Yeah, so this is a little snippet from a webinar I did earlier this week on the new AI tool in Marketo. And what I’m doing here is I’m creating a program by prompting through a conversational, and I know it’s going fast.
And then once I did that, I uploaded a campaign brief with the tokens I wanted to use in the email, and it updated the email for me. And then finally, I ran a QA prompt where it essentially QA’d my, for instance, so it was 100% failed, but it showed me all the things that I needed to update in that program before I would send it.
Yeah, if you want to check that out, just look for me on LinkedIn and you can find it. But basically, it was a great, it was a demo overall of how that AI agent works in the Marketo builder. So it was fun.

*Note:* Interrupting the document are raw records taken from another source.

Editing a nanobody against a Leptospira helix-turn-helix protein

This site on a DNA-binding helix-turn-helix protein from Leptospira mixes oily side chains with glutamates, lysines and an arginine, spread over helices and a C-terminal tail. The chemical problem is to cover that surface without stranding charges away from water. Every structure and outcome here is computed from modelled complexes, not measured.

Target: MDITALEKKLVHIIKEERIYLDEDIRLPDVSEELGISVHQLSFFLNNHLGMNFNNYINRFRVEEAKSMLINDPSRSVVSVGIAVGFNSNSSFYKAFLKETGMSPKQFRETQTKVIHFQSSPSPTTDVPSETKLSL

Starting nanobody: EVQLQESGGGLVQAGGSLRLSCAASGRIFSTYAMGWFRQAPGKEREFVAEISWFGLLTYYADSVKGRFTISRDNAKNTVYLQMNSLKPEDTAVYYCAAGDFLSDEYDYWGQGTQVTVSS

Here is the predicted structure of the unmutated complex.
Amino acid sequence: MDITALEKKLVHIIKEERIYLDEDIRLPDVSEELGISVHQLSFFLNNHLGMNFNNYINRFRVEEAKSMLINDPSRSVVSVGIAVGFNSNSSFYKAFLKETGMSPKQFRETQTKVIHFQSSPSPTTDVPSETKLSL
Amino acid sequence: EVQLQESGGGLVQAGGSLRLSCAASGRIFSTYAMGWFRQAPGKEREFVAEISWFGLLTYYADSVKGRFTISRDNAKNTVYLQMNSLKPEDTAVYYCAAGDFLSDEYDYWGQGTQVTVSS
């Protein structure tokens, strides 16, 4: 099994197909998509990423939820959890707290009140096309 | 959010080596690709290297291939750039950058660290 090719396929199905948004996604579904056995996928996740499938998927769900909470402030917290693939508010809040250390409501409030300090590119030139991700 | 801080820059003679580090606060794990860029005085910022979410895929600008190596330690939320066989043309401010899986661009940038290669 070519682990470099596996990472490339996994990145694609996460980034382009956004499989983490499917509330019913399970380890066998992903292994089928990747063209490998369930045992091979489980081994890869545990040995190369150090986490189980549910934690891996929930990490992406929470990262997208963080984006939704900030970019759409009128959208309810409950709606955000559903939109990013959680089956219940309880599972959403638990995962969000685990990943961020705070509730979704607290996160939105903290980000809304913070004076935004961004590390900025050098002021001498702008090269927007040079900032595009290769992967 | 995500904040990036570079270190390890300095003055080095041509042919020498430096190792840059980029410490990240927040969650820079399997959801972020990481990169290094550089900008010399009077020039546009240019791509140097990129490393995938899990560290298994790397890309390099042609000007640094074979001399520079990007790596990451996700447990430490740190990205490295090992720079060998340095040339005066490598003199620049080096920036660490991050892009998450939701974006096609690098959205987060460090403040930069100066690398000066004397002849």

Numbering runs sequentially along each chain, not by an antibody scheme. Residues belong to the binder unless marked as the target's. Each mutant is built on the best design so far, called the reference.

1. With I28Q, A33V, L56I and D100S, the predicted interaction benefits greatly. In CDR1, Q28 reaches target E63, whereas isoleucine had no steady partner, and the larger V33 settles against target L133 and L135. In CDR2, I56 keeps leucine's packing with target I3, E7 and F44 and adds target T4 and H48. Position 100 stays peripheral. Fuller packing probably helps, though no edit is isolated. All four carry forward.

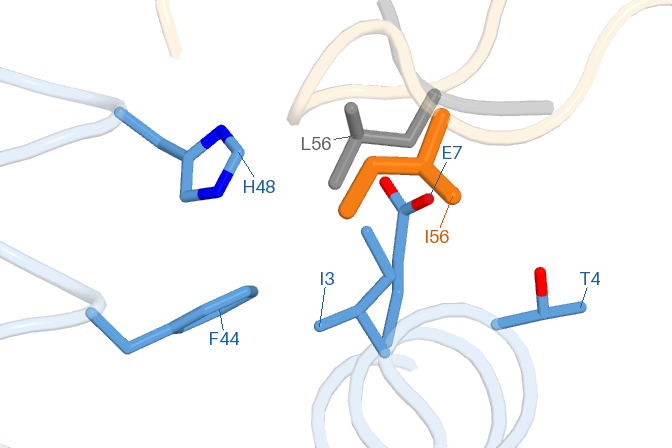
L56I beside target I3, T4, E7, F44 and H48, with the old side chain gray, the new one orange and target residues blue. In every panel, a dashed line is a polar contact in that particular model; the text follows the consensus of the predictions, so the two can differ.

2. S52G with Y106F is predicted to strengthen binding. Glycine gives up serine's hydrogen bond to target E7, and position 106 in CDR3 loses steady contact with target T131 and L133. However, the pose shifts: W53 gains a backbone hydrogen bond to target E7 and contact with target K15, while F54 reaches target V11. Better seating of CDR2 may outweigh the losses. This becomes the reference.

Awesome. So on the next slide, we, again, want to make sure that we’re setting up Marketo and any AI capabilities to be identified. Because again, this is going to allow us to not be fully in the loop of every single process or decisioning. If we just focus on the setup that we have or the foundational, whether it’s an AME convention, our tokens, architecture from the campaigns or the folder structure, then we sit in a place where we could have our agents running and doing processes on our behalf without us having to continuously be reviewing, updating, refining all of the processes, just to make sure we can get one specific outcome. Again, this is all for scalability to enhance and scale, but this all becomes that metadata that your AI needs, so that way you can function autonomously. And now I will transition this back to Beth, so we can speak about lifecycle.
Yeah, so I’m going to talk about channel and lifecycle configurations. These are kind of two of my favorite areas in Marketo. And I think it’s really important to AI to be able to see these things within your org so that you have overall a good way to help AI make more reliable decisions.

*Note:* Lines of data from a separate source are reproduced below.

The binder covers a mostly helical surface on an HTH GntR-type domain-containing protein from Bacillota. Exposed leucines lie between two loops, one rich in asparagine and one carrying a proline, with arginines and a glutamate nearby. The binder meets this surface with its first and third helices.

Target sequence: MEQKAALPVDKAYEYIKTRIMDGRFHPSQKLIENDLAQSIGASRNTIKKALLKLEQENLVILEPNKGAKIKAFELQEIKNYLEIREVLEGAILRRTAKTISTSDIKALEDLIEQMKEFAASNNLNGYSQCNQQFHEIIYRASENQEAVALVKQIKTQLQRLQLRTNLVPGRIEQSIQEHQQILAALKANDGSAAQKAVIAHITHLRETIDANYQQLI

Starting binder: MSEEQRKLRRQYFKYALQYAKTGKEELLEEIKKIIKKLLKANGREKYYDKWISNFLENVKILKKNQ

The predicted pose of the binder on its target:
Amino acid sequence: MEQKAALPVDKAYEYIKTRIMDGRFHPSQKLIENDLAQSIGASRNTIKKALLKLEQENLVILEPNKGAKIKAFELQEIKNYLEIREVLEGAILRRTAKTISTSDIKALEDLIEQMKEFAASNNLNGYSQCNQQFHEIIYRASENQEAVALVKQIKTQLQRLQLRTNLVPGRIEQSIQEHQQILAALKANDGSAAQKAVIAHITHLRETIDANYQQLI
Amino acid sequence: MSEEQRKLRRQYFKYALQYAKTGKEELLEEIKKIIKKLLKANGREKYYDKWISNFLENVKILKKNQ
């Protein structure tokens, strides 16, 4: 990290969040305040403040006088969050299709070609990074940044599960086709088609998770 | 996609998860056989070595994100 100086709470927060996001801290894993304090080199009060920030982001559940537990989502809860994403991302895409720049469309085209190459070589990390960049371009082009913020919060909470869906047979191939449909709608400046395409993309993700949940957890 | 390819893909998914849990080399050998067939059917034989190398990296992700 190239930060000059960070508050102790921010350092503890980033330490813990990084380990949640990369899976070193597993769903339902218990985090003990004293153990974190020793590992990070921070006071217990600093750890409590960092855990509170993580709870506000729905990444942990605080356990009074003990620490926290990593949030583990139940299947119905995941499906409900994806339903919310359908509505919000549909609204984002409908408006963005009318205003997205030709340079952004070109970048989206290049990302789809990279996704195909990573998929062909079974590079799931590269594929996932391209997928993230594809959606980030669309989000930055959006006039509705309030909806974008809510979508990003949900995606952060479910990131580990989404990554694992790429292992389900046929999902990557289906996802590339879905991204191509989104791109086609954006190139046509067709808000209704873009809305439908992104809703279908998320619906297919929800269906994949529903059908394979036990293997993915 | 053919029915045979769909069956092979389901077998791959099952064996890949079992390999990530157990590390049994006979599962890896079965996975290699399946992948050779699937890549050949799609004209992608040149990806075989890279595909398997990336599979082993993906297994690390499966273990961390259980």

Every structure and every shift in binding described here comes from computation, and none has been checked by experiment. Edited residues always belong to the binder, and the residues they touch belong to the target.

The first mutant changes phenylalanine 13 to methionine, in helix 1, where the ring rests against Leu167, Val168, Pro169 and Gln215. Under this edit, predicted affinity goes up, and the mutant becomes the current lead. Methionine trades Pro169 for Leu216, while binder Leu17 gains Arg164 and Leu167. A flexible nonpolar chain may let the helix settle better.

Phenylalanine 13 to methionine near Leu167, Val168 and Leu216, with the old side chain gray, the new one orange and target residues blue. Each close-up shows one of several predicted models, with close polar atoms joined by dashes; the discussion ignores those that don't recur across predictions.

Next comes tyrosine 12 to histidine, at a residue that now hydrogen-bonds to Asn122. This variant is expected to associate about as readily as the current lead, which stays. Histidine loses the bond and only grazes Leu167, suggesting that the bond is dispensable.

And if we go to the next slide, we’ll talk about channels first. So channels is a setting in the admin section called tags. And these are your overall marketing initiatives. So these are the at a high level, the things that you’re going to be tracking in Marketo. And within those channels, you have statuses. So like for an email send, you’re going to track when that email’s opened, clicked, what was the success and the unsubscribed. The important thing within those statuses is tracking that success.
And that’s overall those statuses and those channels are going to give AI context around how people are engaging in your different programs. So when AI can see that, it’s overall going to be able to be like, hey, this is working and this isn’t maybe that great. Maybe we should optimize it. In tandem, another thing that’s going to be important, if we go to the next slide, is your lifecycle.

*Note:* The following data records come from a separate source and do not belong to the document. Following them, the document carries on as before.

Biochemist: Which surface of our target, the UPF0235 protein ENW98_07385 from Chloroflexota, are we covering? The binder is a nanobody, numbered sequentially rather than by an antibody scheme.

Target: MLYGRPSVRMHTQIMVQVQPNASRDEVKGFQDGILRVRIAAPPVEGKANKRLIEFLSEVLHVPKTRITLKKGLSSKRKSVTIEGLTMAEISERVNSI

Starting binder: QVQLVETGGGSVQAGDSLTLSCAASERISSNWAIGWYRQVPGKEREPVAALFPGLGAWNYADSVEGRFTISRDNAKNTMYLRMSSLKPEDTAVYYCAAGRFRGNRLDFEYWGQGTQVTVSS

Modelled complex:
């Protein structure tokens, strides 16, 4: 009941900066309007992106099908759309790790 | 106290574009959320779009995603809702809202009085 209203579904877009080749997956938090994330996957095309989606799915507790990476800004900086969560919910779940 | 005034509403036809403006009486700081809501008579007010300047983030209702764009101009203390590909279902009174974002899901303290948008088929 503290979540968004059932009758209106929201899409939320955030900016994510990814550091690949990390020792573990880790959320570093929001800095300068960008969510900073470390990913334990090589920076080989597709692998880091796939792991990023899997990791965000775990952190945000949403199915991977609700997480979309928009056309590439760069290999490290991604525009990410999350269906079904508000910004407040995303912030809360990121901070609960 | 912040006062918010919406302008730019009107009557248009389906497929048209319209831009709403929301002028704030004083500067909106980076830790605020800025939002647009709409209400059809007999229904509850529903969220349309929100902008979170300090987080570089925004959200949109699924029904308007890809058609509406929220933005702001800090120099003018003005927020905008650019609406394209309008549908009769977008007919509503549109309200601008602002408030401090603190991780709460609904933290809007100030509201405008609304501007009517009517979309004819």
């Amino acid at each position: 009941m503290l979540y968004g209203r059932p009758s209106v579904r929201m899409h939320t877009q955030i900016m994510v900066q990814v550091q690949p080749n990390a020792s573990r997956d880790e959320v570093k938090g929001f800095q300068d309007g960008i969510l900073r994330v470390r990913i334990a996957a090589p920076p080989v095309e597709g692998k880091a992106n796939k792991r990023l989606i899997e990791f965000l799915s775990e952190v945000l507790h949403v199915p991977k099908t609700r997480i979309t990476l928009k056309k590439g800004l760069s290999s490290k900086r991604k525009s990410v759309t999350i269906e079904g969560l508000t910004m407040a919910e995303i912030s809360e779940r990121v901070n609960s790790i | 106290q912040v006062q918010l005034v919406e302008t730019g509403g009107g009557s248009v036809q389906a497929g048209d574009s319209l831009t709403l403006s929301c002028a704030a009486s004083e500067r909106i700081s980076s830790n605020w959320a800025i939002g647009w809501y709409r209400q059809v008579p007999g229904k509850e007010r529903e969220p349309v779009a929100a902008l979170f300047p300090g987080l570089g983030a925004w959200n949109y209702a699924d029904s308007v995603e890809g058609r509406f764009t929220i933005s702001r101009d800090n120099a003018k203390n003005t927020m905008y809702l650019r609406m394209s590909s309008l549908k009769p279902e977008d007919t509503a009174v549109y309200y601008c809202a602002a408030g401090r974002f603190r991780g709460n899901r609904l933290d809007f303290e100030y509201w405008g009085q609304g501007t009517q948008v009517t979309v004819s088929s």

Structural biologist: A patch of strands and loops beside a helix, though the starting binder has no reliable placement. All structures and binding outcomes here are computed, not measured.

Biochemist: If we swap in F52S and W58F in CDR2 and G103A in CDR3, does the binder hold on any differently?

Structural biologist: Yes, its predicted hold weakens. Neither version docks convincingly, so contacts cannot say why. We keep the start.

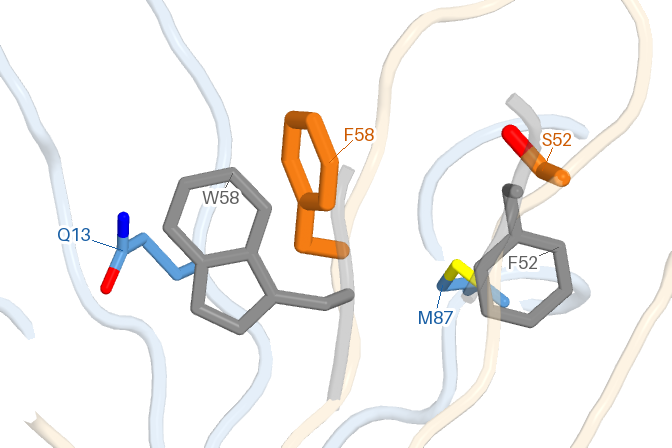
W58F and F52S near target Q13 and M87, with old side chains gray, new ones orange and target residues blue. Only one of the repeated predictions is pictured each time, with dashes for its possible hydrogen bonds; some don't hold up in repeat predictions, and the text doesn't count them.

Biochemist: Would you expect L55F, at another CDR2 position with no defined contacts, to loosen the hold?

So this is an example of a simple lead lifecycle. And being able to see where people are within your funnel and having this foundation in your Marketo instance is to me a game changer because you’re going to speak to these people differently based on where they are in the funnel. So if AI knows where somebody is, it can give recommendations around what messaging you may want to give somebody in the customer journey and what should happen next. And then to tie it all together in the next slide, overall, having these two things, channels will explain to AI how someone is gauging, and the lifecycle will explain where they are in the customer journey. So ultimately, you’re going to support things like smarter orchestration, be able to identify customer progression, and improve your segments and who you’re talking and how you’re talking to people. So very important items to have a structure for is your channels and lifecycle. And then I will pass it back to Karina on the next slide.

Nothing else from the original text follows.